# [About this task]
Below is a block of entries; repeat all of it exactly but omit the pictures.

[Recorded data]
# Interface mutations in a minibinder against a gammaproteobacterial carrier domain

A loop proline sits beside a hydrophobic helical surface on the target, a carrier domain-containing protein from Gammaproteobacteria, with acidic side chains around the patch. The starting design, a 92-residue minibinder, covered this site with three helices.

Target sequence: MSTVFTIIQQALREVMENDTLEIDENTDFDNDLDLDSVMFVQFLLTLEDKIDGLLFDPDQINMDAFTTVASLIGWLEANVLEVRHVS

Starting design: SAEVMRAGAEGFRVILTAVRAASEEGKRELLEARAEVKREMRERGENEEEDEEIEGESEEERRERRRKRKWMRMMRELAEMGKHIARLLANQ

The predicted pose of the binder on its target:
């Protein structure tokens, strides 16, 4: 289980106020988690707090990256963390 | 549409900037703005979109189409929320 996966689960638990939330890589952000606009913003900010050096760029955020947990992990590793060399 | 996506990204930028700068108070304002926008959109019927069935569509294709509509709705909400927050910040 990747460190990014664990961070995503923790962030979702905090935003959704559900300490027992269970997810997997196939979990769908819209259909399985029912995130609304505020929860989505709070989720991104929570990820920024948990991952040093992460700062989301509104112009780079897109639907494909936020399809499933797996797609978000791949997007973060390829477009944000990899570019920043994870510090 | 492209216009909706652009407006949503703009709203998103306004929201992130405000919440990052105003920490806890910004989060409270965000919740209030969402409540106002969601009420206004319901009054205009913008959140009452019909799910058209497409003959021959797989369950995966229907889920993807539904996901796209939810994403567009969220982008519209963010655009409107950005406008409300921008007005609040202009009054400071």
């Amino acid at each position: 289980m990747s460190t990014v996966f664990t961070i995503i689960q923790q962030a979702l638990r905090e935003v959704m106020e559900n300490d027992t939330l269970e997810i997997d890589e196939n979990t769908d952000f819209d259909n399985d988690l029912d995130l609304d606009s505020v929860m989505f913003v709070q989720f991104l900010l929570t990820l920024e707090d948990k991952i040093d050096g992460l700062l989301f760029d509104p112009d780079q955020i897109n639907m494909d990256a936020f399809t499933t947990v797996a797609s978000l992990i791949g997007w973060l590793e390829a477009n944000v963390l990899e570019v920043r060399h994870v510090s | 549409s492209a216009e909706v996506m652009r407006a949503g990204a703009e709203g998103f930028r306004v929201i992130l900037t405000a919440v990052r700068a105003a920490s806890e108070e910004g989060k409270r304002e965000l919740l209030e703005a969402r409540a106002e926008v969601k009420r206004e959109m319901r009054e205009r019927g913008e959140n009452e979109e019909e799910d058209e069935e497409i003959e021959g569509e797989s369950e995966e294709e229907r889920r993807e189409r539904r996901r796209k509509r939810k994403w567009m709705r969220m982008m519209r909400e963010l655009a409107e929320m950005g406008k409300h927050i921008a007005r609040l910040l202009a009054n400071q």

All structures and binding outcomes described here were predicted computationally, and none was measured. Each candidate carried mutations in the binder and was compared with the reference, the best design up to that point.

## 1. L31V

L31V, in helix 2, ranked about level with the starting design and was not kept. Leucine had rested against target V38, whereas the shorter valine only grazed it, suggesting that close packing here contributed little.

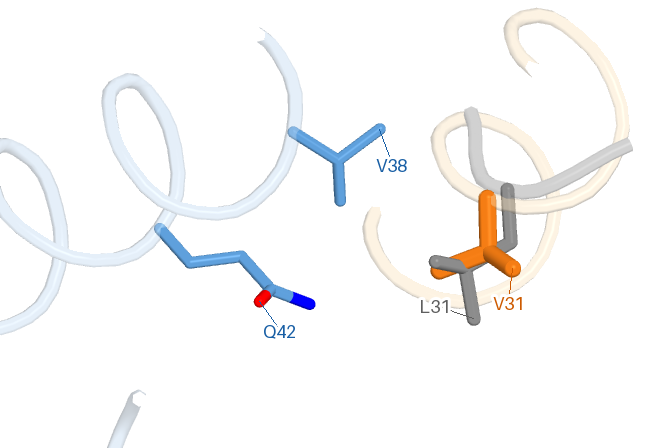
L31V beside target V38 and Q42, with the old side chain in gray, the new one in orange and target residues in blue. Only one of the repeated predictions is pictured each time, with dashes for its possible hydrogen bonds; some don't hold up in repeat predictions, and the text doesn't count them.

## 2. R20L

# [Answer section]
# Interface mutations in a minibinder against a gammaproteobacterial carrier domain

A loop proline sits beside a hydrophobic helical surface on the target, a carrier domain-containing protein from Gammaproteobacteria, with acidic side chains around the patch. The starting design, a 92-residue minibinder, covered this site with three helices.

Target sequence: MSTVFTIIQQALREVMENDTLEIDENTDFDNDLDLDSVMFVQFLLTLEDKIDGLLFDPDQINMDAFTTVASLIGWLEANVLEVRHVS

Starting design: SAEVMRAGAEGFRVILTAVRAASEEGKRELLEARAEVKREMRERGENEEEDEEIEGESEEERRERRRKRKWMRMMRELAEMGKHIARLLANQ

The predicted pose of the binder on its target:
């Protein structure tokens, strides 16, 4: 289980106020988690707090990256963390 | 549409900037703005979109189409929320 996966689960638990939330890589952000606009913003900010050096760029955020947990992990590793060399 | 996506990204930028700068108070304002926008959109019927069935569509294709509509709705909400927050910040 990747460190990014664990961070995503923790962030979702905090935003959704559900300490027992269970997810997997196939979990769908819209259909399985029912995130609304505020929860989505709070989720991104929570990820920024948990991952040093992460700062989301509104112009780079897109639907494909936020399809499933797996797609978000791949997007973060390829477009944000990899570019920043994870510090 | 492209216009909706652009407006949503703009709203998103306004929201992130405000919440990052105003920490806890910004989060409270965000919740209030969402409540106002969601009420206004319901009054205009913008959140009452019909799910058209497409003959021959797989369950995966229907889920993807539904996901796209939810994403567009969220982008519209963010655009409107950005406008409300921008007005609040202009009054400071």
């Amino acid at each position: 289980m990747s460190t990014v996966f664990t961070i995503i689960q923790q962030a979702l638990r905090e935003v959704m106020e559900n300490d027992t939330l269970e997810i997997d890589e196939n979990t769908d952000f819209d259909n399985d988690l029912d995130l609304d606009s505020v929860m989505f913003v709070q989720f991104l900010l929570t990820l920024e707090d948990k991952i040093d050096g992460l700062l989301f760029d509104p112009d780079q955020i897109n639907m494909d990256a936020f399809t499933t947990v797996a797609s978000l992990i791949g997007w973060l590793e390829a477009n944000v963390l990899e570019v920043r060399h994870v510090s | 549409s492209a216009e909706v996506m652009r407006a949503g990204a703009e709203g998103f930028r306004v929201i992130l900037t405000a919440v990052r700068a105003a920490s806890e108070e910004g989060k409270r304002e965000l919740l209030e703005a969402r409540a106002e926008v969601k009420r206004e959109m319901r009054e205009r019927g913008e959140n009452e979109e019909e799910d058209e069935e497409i003959e021959g569509e797989s369950e995966e294709e229907r889920r993807e189409r539904r996901r796209k509509r939810k994403w567009m709705r969220m982008m519209r909400e963010l655009a409107e929320m950005g406008k409300h927050i921008a007005r609040l910040l202009a009054n400071q």

All structures and binding outcomes described here were predicted computationally, and none was measured. Each candidate carried mutations in the binder and was compared with the reference, the best design up to that point.

## 1. L31V

L31V, in helix 2, ranked about level with the starting design and was not kept. Leucine had rested against target V38, whereas the shorter valine only grazed it, suggesting that close packing here contributed little.

L31V beside target V38 and Q42, with the old side chain in gray, the new one in orange and target residues in blue. Only one of the repeated predictions is pictured each time, with dashes for its possible hydrogen bonds; some don't hold up in repeat predictions, and the text doesn't count them.

## 2. R20L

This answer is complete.